Actualizing STEM Potential in the Mississippi Delta
Description
This project will advance efforts of the Innovative Technology Experiences for Students and Teachers (ITEST) program to better understand and promote practices that increase students' motivations and capacities to pursue careers in fields of science, technology, engineering, or mathematics (STEM) by investigating the effectiveness of an existing collaborative robotics program. The program will positively influence the engineering self-efficacy and orientation to STEM majors with African American students living in an underserved region of the United States, the Mississippi Delta. Students in this program are immersed in engineering design activities requiring the application of science and mathematics principles. The program model includes pre-engineering courses in computer science, computer aided drafting, and electronics. These are designed and facilitated by university faculty. Undergraduate seniors are trained by faculty and then serve as mentors. Engineering design activities, career orientation activities and robotics summer camps for elementary and middle school students are facilitated by high school faculty. At the beginning of the spring semester, students participate in an international robotics competition. This robotics program is year-long and occurs after school, and halfway through the year students enter their designs in a robotics competition. Beginning in the freshmen year, students are allowed to remain in the program throughout their years in high school. An understanding of the components that positively influence the African American students' beliefs about their abilities in STEM disciplines and their perceptions of their identification with STEM could be useful for understanding and decreasing the gap in STEM majors that exists with students from underserved populations in the United States.
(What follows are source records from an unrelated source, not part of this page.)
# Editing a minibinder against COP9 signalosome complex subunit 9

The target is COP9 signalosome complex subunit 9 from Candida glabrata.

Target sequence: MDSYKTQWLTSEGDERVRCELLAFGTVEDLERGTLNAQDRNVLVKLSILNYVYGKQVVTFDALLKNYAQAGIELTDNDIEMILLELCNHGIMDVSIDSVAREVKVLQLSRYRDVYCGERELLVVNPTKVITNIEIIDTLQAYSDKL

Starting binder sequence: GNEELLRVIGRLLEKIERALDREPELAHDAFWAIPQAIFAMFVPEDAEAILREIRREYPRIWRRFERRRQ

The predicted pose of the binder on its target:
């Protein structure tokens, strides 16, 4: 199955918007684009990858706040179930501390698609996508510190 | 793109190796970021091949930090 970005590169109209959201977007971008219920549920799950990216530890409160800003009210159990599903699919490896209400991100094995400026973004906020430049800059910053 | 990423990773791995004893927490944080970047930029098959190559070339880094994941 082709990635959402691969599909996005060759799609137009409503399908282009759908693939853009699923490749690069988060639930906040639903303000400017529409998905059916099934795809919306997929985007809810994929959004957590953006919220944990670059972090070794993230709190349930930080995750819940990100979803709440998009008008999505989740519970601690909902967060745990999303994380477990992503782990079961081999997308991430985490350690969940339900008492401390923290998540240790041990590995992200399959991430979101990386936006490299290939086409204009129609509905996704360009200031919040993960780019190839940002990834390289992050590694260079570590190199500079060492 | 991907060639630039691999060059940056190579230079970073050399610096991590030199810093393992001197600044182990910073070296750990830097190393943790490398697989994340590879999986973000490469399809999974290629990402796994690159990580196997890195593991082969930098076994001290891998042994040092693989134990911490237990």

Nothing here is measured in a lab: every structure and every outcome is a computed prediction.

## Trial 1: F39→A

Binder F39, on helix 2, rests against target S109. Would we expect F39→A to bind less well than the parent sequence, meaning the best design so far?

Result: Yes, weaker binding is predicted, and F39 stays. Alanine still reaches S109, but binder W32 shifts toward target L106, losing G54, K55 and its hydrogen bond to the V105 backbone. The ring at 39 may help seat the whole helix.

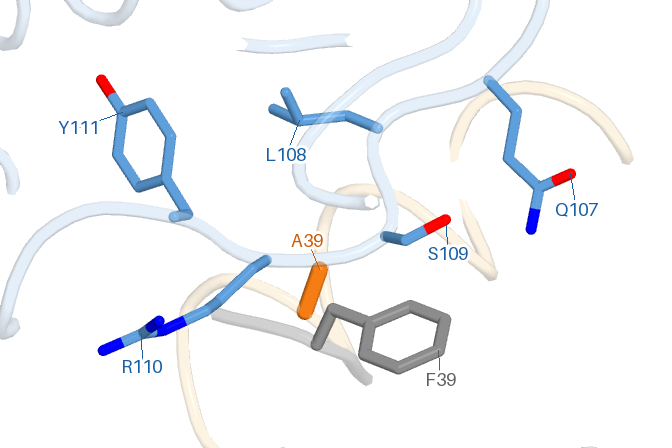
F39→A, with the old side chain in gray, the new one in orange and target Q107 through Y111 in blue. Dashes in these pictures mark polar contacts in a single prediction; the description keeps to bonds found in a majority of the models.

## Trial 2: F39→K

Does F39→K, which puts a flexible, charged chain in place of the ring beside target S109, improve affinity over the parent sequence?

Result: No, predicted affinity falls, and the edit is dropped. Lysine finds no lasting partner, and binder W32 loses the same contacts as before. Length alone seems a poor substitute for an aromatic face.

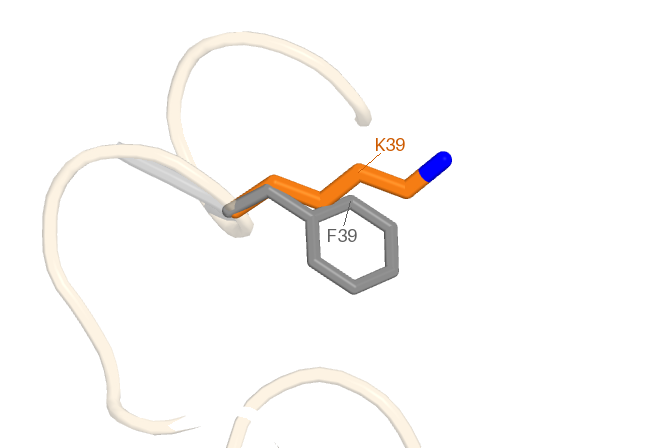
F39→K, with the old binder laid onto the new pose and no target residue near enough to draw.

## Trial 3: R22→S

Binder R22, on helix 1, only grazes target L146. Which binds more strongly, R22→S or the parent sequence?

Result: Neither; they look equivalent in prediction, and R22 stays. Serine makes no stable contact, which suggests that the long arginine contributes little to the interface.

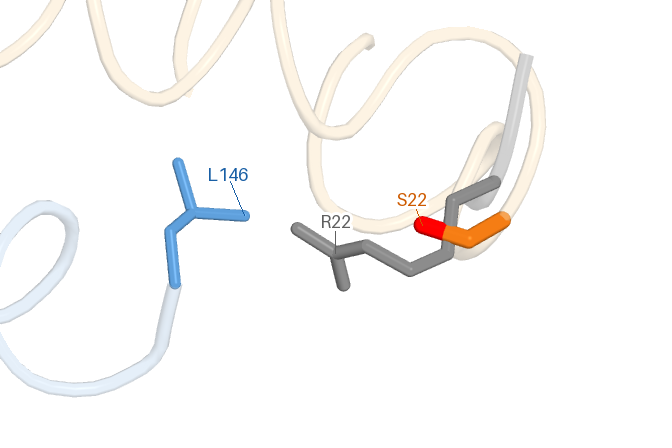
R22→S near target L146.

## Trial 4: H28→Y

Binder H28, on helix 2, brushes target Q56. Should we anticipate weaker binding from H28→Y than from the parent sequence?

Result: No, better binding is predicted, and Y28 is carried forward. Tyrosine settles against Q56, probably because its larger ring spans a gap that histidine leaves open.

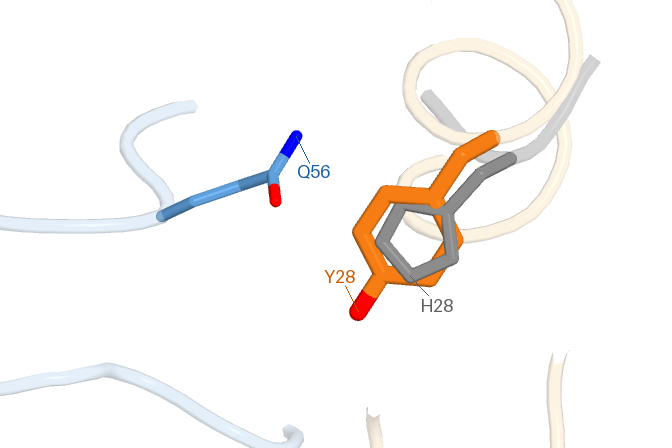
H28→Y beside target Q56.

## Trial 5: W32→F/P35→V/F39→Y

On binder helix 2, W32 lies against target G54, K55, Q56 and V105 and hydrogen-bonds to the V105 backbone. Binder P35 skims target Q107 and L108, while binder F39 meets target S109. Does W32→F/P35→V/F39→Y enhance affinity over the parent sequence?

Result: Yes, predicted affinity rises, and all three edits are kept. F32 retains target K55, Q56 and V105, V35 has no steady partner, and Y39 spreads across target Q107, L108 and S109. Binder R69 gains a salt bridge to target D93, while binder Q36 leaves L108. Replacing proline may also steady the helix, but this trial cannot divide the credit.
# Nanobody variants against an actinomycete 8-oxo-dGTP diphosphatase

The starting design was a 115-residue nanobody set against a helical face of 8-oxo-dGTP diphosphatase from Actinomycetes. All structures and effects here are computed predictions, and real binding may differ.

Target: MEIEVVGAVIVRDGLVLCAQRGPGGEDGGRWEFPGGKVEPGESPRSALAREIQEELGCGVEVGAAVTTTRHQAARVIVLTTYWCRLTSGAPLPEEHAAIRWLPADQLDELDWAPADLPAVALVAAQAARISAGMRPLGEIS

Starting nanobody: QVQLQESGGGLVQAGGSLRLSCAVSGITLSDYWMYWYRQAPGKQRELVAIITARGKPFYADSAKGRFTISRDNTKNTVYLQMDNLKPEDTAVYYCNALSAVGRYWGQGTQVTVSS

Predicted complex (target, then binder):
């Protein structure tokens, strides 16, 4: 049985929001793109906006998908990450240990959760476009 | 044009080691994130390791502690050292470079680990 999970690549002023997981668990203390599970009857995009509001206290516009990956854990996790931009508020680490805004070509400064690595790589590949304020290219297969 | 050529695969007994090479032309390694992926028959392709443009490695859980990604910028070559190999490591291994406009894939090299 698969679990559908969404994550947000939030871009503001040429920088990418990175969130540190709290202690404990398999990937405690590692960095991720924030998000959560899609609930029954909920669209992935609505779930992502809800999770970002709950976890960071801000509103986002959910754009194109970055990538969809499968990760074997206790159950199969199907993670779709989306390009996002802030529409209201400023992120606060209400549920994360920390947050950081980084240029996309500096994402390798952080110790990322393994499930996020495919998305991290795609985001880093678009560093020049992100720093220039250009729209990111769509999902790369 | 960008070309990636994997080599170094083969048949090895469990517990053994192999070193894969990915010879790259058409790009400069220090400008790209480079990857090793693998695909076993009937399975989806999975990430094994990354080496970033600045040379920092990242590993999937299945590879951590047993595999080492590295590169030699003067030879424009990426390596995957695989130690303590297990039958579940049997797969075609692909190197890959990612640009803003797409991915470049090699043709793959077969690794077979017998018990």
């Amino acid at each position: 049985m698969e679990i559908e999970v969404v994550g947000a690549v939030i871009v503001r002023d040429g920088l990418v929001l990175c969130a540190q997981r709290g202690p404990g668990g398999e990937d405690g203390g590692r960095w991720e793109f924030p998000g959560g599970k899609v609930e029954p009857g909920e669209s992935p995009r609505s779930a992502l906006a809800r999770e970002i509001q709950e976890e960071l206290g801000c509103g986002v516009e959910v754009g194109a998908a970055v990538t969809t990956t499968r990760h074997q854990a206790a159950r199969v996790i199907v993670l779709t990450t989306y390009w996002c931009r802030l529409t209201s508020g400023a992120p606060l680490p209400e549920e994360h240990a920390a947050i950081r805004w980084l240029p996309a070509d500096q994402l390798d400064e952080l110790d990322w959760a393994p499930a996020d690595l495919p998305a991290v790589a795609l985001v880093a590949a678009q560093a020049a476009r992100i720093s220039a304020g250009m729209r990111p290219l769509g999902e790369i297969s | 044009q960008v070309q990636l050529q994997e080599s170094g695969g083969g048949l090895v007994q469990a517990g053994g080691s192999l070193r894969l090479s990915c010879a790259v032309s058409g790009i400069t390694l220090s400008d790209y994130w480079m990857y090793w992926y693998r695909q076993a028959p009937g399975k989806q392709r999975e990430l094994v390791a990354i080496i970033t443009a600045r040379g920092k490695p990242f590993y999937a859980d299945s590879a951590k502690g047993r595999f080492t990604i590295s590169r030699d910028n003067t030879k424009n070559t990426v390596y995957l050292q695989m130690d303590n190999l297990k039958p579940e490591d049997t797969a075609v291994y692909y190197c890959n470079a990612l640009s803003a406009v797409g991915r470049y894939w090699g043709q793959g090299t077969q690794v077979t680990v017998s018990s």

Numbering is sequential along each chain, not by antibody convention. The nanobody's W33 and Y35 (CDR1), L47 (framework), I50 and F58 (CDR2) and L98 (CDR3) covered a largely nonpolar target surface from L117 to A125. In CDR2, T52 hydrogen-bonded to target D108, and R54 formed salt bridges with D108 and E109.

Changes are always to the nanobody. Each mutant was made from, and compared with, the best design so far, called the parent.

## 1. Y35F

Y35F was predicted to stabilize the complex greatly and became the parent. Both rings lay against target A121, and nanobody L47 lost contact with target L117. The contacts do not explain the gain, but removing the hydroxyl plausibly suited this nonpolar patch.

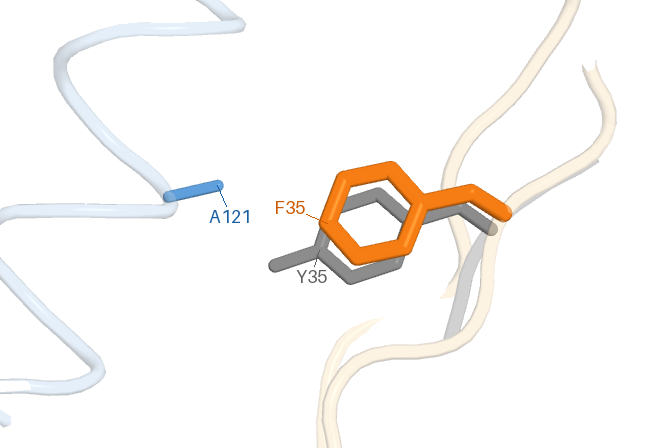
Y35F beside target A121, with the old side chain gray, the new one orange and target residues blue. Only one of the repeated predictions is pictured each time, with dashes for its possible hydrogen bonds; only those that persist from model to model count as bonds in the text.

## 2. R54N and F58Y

This longitudinal mixed methods research study is designed to investigate the influence of engineering design and career orientation activities implemented in a collaborative robotics/pre-engineering program on African American students' self-efficacy, and scientific identity, to better understand factors influencing their achievement in STEM disciplines and orientation to STEM majors. This is a four year study, allowing the researchers to follow a group of students from freshman to the end of their senior year, so that key factors influencing the students' learning and achievement in the engineering course activities can be observed and documented during the peak years of decision making for college majors and careers. This study is unique in terms of its location and population of students, and because it is longitudinal and utilizes a mixed methods approach. While this study investigates the effectiveness of the program on the engineering self-efficacy, scientific identity and achievement of program objectives for students in this program, the findings of the study could also be valuable for informing initiatives devoted to increasing the numbers of students from other marginalized groups majoring in STEM fields. Quantitatively, this research employs pre and post measures to determine changes in students engineering self-efficacy and scientific identities. Qualitatively, field notes from classroom observations and interviews with the high school students provide data on specific program elements determined to be effective in positively influencing the African American students' achievement of program objectives and decisions to pursue STEM careers.